Task instructions: Look below for the line with "Tyr61Asn beside target Glu68.". Retype it and every line after it to the end, exactly, but leave out the pictures.
*** Records Section Begins ***
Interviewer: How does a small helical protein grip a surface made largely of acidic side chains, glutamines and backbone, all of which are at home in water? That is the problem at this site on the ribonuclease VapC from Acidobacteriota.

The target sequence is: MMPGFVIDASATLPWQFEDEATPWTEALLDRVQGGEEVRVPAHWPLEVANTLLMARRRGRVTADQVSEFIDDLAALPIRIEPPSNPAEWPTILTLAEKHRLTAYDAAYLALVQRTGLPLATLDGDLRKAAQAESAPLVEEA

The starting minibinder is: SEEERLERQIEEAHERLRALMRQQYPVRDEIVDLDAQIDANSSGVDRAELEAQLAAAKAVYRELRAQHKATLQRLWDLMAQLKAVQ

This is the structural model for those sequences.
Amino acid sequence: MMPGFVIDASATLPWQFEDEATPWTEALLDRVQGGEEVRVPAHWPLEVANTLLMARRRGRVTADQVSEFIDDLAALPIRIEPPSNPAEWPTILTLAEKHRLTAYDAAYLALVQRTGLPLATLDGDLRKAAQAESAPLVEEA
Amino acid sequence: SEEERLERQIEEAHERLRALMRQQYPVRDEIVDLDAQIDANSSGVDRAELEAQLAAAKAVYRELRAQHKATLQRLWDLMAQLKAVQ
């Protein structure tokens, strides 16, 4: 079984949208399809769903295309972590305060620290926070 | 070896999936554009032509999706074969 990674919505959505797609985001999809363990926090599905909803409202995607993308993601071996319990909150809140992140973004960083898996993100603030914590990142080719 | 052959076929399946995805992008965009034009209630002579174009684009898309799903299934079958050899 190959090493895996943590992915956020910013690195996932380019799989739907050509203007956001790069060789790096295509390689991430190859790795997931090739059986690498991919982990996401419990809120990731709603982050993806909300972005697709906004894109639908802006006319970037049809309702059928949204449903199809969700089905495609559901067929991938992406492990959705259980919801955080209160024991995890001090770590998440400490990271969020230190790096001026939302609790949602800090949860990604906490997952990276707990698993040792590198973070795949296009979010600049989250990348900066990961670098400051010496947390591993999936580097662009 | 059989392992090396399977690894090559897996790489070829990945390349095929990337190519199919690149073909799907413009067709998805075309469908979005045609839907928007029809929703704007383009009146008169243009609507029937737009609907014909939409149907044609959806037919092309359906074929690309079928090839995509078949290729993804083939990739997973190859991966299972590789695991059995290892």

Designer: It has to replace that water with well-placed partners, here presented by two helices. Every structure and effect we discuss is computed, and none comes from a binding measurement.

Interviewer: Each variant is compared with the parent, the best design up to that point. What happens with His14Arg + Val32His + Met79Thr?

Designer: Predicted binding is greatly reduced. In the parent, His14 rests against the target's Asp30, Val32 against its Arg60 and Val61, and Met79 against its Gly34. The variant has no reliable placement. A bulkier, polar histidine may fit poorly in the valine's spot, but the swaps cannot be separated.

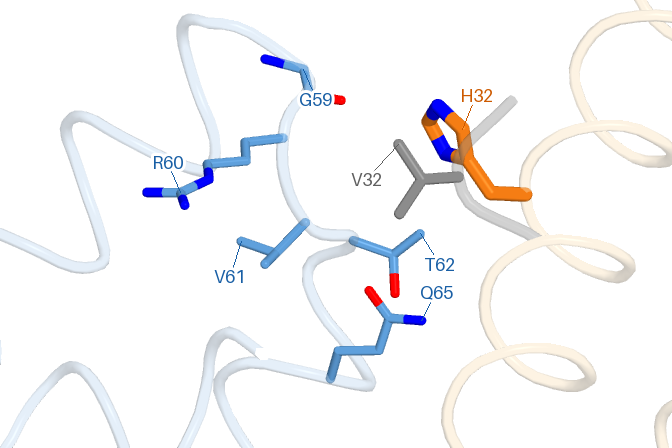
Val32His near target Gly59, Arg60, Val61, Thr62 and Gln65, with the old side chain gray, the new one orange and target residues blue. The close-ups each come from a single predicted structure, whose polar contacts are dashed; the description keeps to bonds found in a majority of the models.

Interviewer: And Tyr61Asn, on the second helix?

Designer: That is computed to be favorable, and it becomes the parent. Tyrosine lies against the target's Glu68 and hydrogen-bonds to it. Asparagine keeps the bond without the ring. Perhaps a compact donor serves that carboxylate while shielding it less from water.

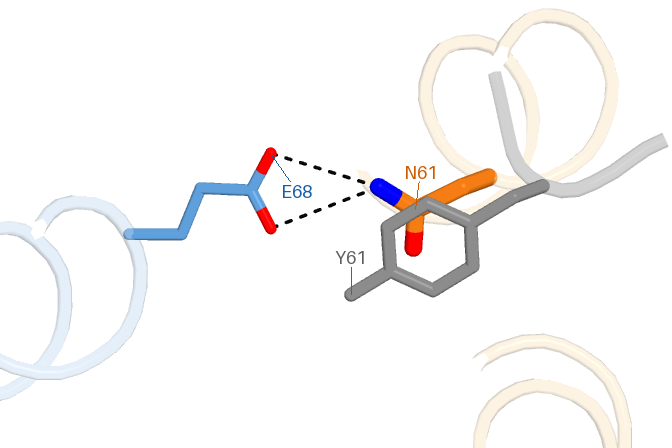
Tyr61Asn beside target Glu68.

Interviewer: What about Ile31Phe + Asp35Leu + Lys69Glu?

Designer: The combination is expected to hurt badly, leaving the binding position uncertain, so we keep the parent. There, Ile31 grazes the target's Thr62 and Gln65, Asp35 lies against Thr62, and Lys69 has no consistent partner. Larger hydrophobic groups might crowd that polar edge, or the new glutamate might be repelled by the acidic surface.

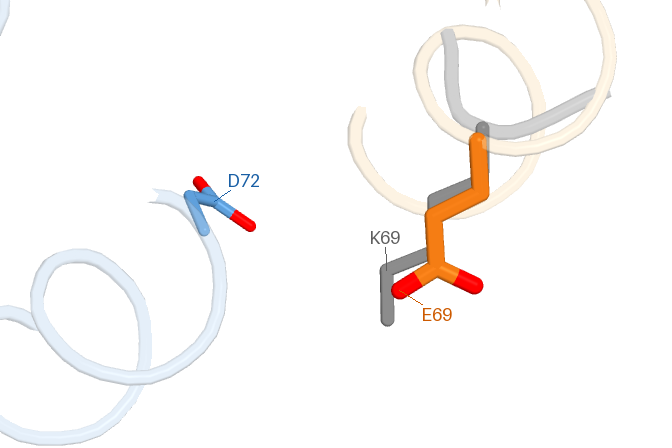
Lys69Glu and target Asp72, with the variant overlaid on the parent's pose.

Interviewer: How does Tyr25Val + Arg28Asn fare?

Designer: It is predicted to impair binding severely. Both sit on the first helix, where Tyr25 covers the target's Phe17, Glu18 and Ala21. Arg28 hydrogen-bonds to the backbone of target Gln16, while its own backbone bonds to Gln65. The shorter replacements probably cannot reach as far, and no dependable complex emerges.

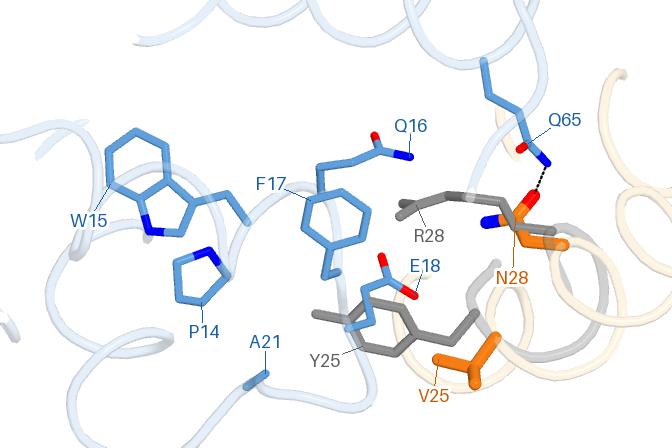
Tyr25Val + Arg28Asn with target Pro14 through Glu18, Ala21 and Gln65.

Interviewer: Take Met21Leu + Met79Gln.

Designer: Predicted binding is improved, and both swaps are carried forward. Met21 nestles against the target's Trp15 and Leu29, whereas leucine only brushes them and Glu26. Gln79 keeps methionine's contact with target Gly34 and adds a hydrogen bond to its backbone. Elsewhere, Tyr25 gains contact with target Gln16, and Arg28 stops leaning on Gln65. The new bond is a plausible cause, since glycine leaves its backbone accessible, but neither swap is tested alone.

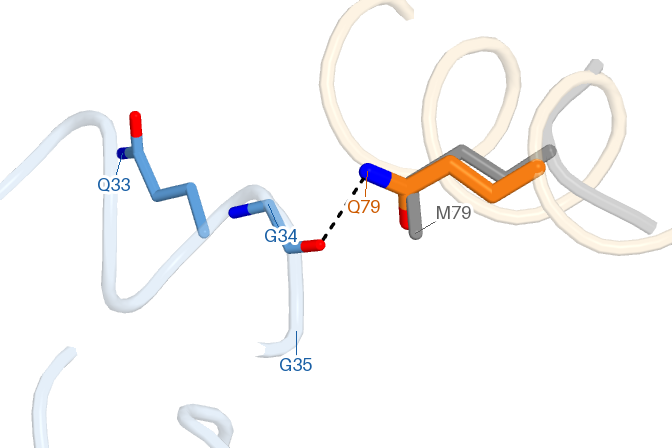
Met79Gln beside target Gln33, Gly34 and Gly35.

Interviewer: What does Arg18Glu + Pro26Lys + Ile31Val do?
*** Records Section Ends ***
Completed exercise:
Tyr61Asn beside target Glu68.

Interviewer: What about Ile31Phe + Asp35Leu + Lys69Glu?

Designer: The combination is expected to hurt badly, leaving the binding position uncertain, so we keep the parent. There, Ile31 grazes the target's Thr62 and Gln65, Asp35 lies against Thr62, and Lys69 has no consistent partner. Larger hydrophobic groups might crowd that polar edge, or the new glutamate might be repelled by the acidic surface.

Lys69Glu and target Asp72, with the variant overlaid on the parent's pose.

Interviewer: How does Tyr25Val + Arg28Asn fare?

Designer: It is predicted to impair binding severely. Both sit on the first helix, where Tyr25 covers the target's Phe17, Glu18 and Ala21. Arg28 hydrogen-bonds to the backbone of target Gln16, while its own backbone bonds to Gln65. The shorter replacements probably cannot reach as far, and no dependable complex emerges.

Tyr25Val + Arg28Asn with target Pro14 through Glu18, Ala21 and Gln65.

Interviewer: Take Met21Leu + Met79Gln.

Designer: Predicted binding is improved, and both swaps are carried forward. Met21 nestles against the target's Trp15 and Leu29, whereas leucine only brushes them and Glu26. Gln79 keeps methionine's contact with target Gly34 and adds a hydrogen bond to its backbone. Elsewhere, Tyr25 gains contact with target Gln16, and Arg28 stops leaning on Gln65. The new bond is a plausible cause, since glycine leaves its backbone accessible, but neither swap is tested alone.

Met79Gln beside target Gln33, Gly34 and Gly35.

Interviewer: What does Arg18Glu + Pro26Lys + Ile31Val do?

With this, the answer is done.